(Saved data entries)
....................

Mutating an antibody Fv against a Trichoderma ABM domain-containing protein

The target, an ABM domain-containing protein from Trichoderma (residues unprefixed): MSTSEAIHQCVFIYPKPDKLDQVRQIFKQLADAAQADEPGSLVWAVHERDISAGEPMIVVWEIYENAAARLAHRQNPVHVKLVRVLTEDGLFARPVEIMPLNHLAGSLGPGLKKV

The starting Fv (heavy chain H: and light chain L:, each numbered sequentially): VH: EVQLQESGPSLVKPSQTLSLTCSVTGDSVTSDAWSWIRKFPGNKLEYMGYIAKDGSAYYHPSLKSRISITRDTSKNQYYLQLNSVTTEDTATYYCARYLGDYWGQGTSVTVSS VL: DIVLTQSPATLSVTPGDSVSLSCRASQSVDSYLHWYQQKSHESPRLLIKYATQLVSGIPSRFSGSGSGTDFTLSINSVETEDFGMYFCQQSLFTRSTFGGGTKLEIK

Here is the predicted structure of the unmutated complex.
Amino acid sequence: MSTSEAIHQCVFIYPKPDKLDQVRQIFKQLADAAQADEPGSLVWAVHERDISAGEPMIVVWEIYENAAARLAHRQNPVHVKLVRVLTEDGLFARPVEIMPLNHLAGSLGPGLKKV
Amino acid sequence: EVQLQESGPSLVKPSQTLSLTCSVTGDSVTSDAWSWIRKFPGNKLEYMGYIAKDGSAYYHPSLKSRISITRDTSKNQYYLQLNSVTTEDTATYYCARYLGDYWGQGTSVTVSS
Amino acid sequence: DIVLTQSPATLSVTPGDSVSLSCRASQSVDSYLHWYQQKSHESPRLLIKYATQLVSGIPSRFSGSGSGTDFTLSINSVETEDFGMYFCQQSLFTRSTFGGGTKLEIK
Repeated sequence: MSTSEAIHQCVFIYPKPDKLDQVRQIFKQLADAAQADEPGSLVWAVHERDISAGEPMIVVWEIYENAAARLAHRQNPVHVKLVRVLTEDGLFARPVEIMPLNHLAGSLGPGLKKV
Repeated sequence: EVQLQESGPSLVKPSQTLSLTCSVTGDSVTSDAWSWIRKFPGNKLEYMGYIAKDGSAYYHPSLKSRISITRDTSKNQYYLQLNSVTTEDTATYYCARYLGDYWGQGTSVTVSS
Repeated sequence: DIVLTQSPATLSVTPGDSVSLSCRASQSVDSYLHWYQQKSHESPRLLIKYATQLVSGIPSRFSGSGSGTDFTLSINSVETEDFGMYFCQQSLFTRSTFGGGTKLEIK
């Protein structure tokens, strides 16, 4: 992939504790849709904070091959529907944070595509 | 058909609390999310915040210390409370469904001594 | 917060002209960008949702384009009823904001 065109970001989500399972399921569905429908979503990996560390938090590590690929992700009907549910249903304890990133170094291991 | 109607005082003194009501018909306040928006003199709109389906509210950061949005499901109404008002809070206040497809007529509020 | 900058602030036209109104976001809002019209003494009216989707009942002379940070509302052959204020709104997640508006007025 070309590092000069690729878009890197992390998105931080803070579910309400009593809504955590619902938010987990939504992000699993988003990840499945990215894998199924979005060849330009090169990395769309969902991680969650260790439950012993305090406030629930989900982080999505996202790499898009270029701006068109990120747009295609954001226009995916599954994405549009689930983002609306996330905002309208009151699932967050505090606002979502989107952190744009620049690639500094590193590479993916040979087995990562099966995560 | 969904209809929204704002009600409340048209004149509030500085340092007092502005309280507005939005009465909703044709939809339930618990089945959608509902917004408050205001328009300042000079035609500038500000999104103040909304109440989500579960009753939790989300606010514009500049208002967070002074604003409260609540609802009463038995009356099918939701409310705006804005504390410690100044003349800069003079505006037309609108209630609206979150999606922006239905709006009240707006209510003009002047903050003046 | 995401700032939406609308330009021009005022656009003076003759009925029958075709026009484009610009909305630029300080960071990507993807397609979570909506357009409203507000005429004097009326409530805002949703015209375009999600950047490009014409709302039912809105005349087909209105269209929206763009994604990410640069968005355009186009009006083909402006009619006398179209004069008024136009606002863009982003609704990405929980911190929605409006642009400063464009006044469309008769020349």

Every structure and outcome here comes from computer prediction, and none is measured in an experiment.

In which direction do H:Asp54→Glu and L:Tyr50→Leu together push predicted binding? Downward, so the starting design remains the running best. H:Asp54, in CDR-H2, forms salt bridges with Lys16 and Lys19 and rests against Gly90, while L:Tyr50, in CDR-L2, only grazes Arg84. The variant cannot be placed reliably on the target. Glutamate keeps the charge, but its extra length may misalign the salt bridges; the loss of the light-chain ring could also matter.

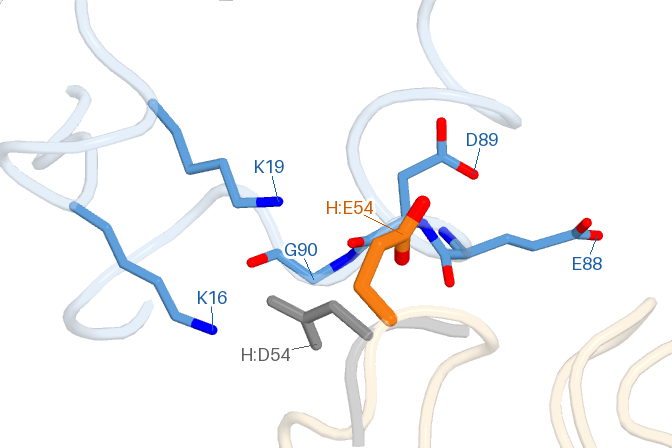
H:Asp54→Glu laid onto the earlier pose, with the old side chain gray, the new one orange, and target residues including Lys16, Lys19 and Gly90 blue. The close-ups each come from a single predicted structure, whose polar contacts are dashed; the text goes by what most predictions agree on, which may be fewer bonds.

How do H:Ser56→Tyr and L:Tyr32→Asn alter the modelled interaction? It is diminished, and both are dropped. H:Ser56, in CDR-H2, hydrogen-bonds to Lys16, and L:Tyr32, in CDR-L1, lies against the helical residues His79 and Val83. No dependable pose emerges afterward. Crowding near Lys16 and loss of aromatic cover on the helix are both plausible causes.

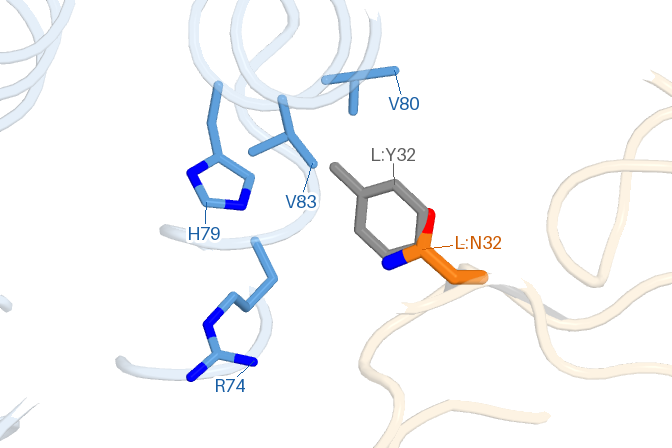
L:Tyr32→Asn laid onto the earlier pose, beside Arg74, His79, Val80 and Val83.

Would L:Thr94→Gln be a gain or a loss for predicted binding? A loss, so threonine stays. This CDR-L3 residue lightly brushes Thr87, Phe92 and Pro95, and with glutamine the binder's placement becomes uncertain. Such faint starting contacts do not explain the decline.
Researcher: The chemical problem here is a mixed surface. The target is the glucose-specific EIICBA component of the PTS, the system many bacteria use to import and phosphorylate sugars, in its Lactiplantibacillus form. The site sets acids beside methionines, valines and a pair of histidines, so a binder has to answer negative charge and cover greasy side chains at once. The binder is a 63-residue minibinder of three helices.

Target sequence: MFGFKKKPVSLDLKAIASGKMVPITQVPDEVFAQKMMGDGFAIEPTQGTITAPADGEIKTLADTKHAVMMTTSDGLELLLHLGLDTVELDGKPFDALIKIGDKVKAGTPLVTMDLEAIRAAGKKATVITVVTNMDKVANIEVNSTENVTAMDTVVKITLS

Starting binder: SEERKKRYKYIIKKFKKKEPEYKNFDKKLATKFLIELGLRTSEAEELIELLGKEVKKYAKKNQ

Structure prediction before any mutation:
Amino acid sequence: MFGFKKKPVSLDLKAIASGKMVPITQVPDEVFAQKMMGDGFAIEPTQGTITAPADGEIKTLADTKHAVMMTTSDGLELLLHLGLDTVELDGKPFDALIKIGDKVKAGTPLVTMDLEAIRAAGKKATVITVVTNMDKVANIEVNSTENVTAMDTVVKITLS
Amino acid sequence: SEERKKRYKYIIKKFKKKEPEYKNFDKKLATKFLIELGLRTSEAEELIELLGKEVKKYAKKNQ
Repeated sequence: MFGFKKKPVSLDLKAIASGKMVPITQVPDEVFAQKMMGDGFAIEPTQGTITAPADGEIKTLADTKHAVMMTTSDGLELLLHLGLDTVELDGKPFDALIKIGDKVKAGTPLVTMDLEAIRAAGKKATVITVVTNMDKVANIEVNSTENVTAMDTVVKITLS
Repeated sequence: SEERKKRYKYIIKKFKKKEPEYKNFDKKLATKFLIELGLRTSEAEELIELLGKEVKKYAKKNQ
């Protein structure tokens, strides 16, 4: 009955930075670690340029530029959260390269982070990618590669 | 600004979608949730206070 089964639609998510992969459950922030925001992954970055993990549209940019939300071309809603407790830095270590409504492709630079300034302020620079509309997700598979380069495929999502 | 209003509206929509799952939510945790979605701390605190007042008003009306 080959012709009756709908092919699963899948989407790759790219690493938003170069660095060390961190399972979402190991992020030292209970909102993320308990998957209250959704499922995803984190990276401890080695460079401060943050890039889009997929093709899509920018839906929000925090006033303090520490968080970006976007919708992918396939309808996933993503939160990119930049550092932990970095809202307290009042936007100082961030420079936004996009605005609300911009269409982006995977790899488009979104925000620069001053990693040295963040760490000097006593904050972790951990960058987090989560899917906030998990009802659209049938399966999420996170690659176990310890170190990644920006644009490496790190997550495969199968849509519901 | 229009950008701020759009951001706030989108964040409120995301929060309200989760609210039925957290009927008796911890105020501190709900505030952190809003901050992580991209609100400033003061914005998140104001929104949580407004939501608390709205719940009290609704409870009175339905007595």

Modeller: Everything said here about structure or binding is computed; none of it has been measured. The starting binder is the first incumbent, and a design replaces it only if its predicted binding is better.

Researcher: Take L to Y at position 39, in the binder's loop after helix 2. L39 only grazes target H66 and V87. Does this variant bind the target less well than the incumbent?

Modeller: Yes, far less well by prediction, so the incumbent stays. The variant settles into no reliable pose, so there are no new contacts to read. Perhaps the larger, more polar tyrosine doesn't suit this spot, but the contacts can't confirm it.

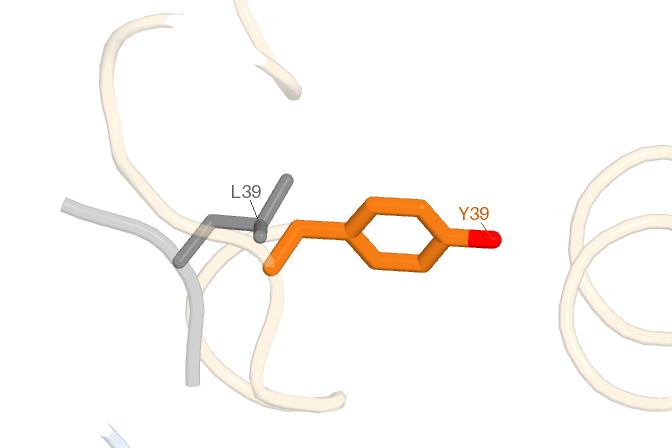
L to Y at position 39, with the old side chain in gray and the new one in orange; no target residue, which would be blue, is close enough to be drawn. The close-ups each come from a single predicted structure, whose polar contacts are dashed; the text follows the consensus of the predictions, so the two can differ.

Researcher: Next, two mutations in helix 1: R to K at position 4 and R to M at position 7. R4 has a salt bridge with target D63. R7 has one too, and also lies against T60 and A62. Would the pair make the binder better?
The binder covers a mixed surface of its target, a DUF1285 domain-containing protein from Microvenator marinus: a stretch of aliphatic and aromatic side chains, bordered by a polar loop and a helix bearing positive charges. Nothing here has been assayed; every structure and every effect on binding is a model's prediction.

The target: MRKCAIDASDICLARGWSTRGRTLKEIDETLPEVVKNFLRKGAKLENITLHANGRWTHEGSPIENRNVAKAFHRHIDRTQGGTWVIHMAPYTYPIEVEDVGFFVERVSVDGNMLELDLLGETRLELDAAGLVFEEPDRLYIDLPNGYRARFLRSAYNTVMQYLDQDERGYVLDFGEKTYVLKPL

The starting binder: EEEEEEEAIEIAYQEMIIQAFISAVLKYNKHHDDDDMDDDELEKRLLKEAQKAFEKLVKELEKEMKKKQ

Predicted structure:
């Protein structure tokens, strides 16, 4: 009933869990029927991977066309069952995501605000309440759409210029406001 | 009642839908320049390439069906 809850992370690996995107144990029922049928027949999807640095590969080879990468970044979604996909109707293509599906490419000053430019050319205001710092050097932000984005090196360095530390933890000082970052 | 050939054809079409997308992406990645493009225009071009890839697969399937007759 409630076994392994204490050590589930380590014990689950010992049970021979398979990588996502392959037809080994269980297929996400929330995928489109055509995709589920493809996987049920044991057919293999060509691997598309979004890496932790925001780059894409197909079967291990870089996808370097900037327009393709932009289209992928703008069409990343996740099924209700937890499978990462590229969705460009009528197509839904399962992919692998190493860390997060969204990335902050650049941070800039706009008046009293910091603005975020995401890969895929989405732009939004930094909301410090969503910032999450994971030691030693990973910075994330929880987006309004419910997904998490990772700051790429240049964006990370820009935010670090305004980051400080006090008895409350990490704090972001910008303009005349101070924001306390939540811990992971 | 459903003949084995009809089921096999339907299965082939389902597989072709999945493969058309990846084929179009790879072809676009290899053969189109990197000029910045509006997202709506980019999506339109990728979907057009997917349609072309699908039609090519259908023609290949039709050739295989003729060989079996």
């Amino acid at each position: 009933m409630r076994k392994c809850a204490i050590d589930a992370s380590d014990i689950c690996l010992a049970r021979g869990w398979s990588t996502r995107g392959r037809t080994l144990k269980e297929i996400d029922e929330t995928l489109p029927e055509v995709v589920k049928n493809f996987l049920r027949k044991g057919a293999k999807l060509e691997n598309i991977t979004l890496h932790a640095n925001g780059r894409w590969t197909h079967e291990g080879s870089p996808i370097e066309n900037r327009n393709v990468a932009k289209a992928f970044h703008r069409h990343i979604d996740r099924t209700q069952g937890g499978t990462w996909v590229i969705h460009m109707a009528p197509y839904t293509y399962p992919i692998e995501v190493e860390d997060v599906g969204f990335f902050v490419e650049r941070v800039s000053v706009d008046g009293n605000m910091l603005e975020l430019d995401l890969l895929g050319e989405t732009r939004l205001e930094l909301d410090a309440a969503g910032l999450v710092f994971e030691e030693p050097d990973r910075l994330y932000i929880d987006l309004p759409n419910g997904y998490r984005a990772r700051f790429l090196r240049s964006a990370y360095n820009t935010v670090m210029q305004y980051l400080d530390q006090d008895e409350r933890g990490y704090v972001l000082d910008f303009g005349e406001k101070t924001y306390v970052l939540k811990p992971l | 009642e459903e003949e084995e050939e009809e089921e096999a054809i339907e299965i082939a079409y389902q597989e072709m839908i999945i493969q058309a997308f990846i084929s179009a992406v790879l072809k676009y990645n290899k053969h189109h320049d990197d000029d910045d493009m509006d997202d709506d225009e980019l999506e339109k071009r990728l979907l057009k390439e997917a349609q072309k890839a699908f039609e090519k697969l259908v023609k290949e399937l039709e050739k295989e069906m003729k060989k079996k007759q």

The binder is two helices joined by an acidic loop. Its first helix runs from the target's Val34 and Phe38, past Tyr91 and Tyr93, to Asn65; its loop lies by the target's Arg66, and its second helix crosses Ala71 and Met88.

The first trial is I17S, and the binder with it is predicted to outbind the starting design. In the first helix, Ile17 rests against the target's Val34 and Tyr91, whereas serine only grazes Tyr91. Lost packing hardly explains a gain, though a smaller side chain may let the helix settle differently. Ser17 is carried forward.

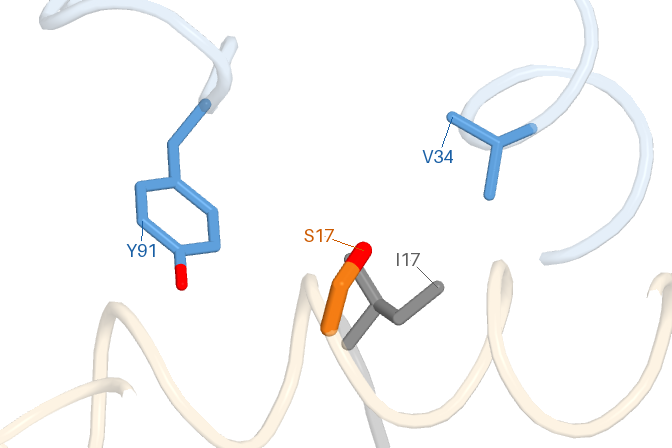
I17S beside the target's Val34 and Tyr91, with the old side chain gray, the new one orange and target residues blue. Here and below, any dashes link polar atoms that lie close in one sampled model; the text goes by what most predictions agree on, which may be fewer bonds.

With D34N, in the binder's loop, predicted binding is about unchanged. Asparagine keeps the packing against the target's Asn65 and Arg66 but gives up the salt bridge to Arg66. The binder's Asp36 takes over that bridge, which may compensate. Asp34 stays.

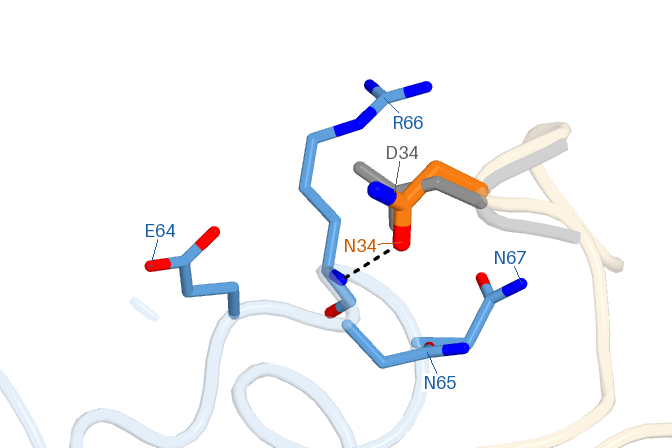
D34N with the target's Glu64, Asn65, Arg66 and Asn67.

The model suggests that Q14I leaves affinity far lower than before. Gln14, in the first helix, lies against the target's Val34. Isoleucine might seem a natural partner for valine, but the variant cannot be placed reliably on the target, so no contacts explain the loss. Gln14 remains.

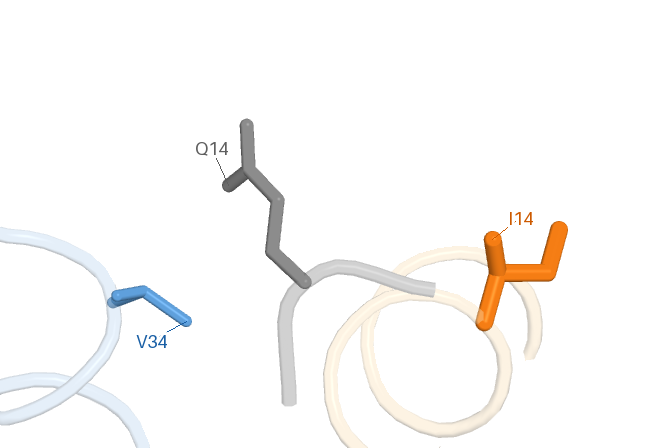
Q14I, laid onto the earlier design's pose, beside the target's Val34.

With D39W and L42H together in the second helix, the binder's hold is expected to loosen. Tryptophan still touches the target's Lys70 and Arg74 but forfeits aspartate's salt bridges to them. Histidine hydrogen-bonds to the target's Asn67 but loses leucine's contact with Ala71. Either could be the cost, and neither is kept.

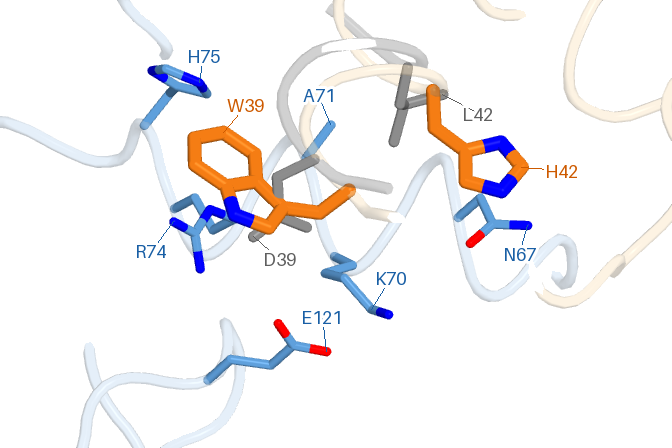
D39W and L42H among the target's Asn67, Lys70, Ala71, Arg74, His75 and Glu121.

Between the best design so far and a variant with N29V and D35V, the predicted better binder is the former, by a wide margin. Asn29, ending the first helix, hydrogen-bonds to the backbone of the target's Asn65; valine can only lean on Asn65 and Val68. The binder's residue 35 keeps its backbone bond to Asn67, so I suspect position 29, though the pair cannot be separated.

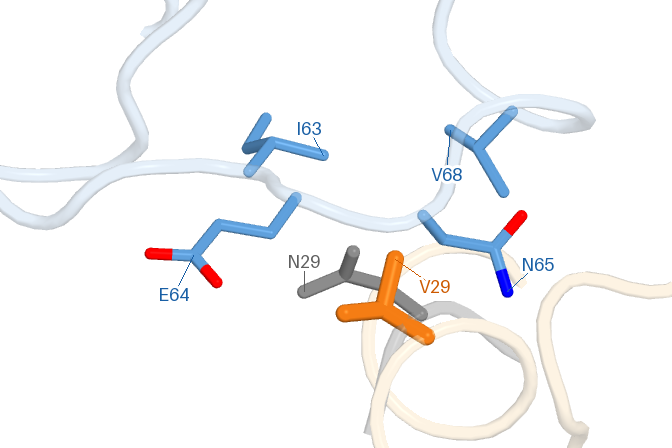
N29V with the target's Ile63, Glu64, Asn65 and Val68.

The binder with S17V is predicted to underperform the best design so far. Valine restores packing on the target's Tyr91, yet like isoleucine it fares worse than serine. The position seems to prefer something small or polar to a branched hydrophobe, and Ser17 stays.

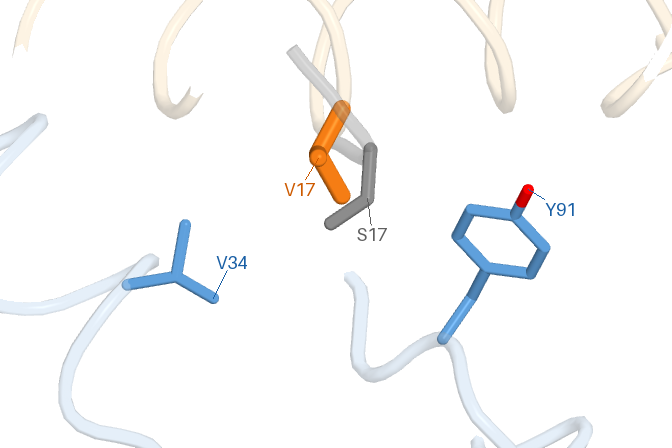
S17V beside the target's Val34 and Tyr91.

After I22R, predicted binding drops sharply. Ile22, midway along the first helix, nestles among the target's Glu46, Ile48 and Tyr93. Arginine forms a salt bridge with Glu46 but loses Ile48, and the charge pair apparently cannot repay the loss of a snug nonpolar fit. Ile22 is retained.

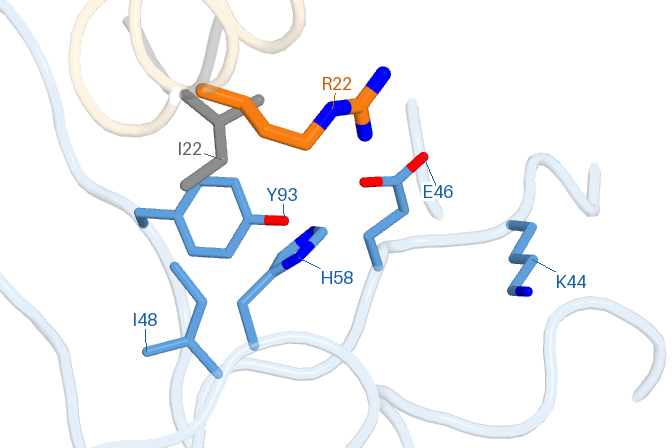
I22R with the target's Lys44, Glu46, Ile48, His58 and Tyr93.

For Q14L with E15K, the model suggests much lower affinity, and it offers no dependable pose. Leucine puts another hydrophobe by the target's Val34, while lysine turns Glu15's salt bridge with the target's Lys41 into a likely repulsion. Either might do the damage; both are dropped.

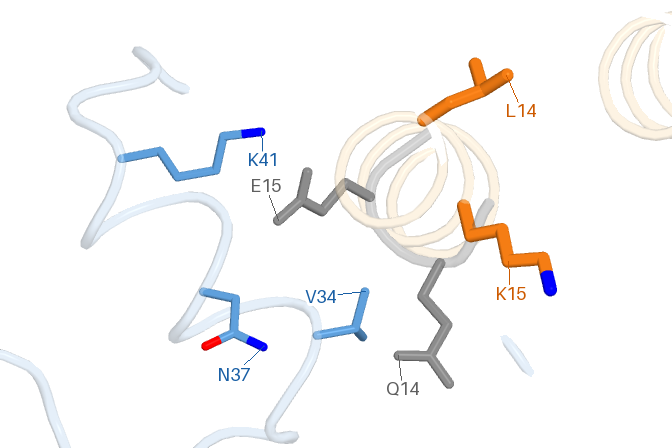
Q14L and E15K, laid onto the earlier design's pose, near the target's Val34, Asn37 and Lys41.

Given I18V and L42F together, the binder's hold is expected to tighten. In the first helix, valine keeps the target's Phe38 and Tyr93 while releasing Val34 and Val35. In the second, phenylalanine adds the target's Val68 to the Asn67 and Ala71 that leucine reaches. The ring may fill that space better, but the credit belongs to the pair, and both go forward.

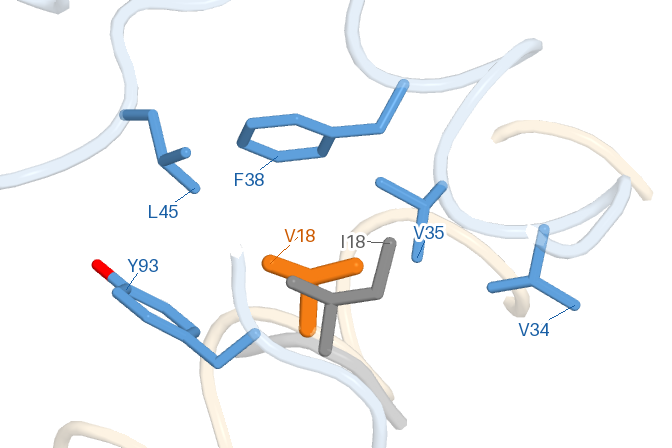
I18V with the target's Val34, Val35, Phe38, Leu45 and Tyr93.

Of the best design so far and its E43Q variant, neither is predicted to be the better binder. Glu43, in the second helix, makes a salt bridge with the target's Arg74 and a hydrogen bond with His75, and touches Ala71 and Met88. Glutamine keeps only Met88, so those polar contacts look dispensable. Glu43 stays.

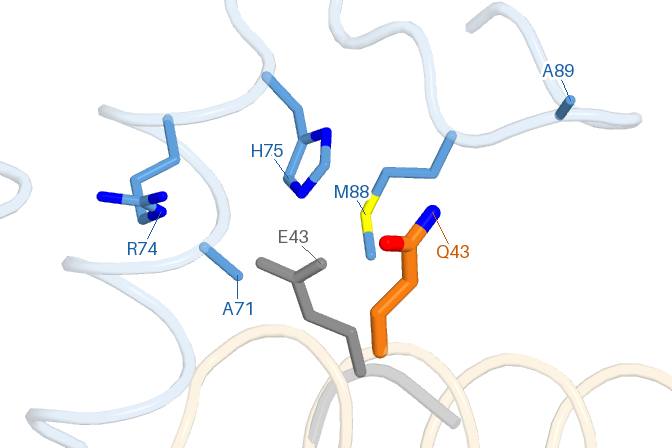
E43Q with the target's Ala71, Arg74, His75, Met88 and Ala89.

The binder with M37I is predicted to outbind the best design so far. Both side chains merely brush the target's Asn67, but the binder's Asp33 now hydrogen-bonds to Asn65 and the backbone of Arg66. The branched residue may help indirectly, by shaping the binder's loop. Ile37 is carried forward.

....................

* _What is being asked_
Go through the records and copy each line with "SEERKKRYKYIIKKFKKKEPEYKNFDKKLATKFLIELGLRTSEAEELIELLGKEVKKYAKKNQ" in it.

* _Finished exercise_
Starting binder: SEERKKRYKYIIKKFKKKEPEYKNFDKKLATKFLIELGLRTSEAEELIELLGKEVKKYAKKNQ
Amino acid sequence: SEERKKRYKYIIKKFKKKEPEYKNFDKKLATKFLIELGLRTSEAEELIELLGKEVKKYAKKNQ
Repeated sequence: SEERKKRYKYIIKKFKKKEPEYKNFDKKLATKFLIELGLRTSEAEELIELLGKEVKKYAKKNQ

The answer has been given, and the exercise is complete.